(Dataset entries)
··········
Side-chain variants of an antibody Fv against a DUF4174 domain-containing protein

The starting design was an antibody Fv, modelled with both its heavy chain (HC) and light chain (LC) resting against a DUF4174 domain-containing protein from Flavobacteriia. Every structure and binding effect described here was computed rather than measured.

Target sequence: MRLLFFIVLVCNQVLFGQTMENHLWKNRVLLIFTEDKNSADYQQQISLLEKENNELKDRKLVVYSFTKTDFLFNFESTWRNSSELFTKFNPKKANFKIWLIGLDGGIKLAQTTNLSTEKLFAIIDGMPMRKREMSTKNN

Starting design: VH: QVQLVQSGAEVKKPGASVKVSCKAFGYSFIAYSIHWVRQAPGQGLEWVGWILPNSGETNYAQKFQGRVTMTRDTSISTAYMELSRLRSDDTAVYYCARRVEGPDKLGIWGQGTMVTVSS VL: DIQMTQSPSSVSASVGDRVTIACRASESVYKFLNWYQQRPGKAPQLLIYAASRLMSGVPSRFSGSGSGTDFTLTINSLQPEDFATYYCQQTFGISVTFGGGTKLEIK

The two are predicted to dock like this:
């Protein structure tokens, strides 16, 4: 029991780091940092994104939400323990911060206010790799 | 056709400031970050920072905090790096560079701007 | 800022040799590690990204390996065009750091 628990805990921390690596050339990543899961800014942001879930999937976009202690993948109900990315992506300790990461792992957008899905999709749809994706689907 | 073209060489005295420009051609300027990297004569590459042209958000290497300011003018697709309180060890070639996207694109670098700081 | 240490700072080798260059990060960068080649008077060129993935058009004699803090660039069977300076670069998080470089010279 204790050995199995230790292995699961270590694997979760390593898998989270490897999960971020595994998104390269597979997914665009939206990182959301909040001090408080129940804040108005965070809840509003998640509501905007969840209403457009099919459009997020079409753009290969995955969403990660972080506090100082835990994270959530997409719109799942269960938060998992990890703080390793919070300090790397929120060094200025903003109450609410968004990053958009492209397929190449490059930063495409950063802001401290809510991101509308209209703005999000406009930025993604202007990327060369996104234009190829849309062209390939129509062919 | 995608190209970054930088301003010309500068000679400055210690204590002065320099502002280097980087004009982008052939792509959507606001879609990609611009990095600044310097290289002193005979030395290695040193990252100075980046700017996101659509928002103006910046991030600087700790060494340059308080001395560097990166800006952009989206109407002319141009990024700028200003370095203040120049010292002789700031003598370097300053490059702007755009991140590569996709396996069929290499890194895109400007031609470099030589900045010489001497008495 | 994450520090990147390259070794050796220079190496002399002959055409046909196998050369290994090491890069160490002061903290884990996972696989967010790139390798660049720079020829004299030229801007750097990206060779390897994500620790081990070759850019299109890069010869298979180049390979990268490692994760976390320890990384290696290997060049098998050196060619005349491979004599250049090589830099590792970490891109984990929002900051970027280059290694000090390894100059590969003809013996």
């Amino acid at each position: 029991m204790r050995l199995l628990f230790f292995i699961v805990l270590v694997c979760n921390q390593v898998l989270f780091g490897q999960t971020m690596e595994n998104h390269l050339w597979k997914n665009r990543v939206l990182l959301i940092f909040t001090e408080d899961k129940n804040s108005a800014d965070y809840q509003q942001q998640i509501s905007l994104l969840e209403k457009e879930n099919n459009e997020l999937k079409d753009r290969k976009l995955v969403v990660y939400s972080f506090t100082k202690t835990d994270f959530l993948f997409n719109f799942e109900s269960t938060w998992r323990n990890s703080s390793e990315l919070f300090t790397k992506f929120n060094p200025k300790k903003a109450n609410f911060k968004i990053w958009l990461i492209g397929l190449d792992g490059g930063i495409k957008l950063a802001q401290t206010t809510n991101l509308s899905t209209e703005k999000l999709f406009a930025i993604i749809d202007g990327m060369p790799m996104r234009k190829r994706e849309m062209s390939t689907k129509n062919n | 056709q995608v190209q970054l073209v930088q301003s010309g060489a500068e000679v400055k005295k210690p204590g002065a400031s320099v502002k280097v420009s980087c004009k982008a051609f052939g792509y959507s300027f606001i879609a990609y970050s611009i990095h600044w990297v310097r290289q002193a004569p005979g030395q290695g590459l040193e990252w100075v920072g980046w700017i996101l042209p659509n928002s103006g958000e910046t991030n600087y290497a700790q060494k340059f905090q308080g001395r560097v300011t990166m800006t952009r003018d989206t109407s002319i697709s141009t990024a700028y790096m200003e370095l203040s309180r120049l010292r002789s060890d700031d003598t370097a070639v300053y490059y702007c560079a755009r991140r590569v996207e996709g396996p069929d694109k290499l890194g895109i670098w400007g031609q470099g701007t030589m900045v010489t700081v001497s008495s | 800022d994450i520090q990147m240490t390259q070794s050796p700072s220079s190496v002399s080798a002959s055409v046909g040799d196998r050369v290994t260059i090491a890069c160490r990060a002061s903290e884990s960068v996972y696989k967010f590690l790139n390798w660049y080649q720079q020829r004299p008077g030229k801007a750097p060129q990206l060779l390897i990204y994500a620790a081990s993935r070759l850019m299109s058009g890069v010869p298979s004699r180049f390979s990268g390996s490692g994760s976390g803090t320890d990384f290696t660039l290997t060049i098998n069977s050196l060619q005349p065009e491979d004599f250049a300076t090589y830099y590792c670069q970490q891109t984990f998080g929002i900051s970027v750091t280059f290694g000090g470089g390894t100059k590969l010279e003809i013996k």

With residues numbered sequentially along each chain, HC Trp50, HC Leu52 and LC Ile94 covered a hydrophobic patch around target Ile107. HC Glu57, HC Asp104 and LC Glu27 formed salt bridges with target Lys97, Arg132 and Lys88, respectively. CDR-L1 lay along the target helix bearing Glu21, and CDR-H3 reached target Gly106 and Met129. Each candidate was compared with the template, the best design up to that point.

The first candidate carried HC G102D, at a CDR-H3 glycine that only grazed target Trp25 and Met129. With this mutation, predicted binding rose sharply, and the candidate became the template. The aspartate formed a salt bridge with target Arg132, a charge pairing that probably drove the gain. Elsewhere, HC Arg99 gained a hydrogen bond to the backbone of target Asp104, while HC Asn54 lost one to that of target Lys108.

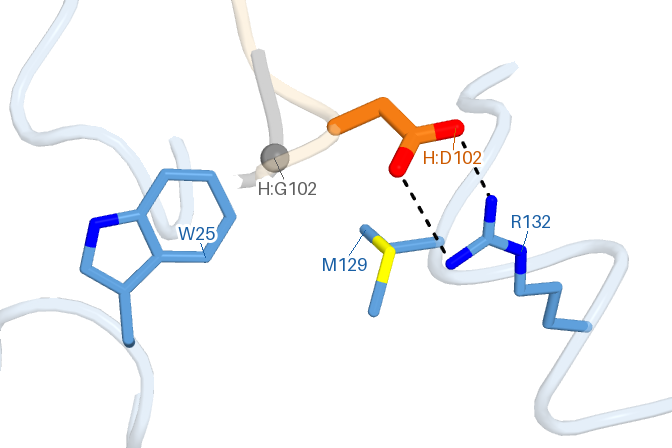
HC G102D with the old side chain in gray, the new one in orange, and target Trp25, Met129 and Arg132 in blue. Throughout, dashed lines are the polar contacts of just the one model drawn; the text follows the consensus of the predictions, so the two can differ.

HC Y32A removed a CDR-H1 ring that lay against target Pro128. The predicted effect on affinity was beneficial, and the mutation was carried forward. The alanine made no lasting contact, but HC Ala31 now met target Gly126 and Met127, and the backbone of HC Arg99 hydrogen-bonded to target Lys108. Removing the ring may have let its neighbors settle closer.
··········
• **Task statement**:
The lines that contain the word "domain" are wanted; copy each of them from the records.

• **Expected answer**:
Side-chain variants of an antibody Fv against a DUF4174 domain-containing protein
The starting design was an antibody Fv, modelled with both its heavy chain (HC) and light chain (LC) resting against a DUF4174 domain-containing protein from Flavobacteriia. Every structure and binding effect described here was computed rather than measured.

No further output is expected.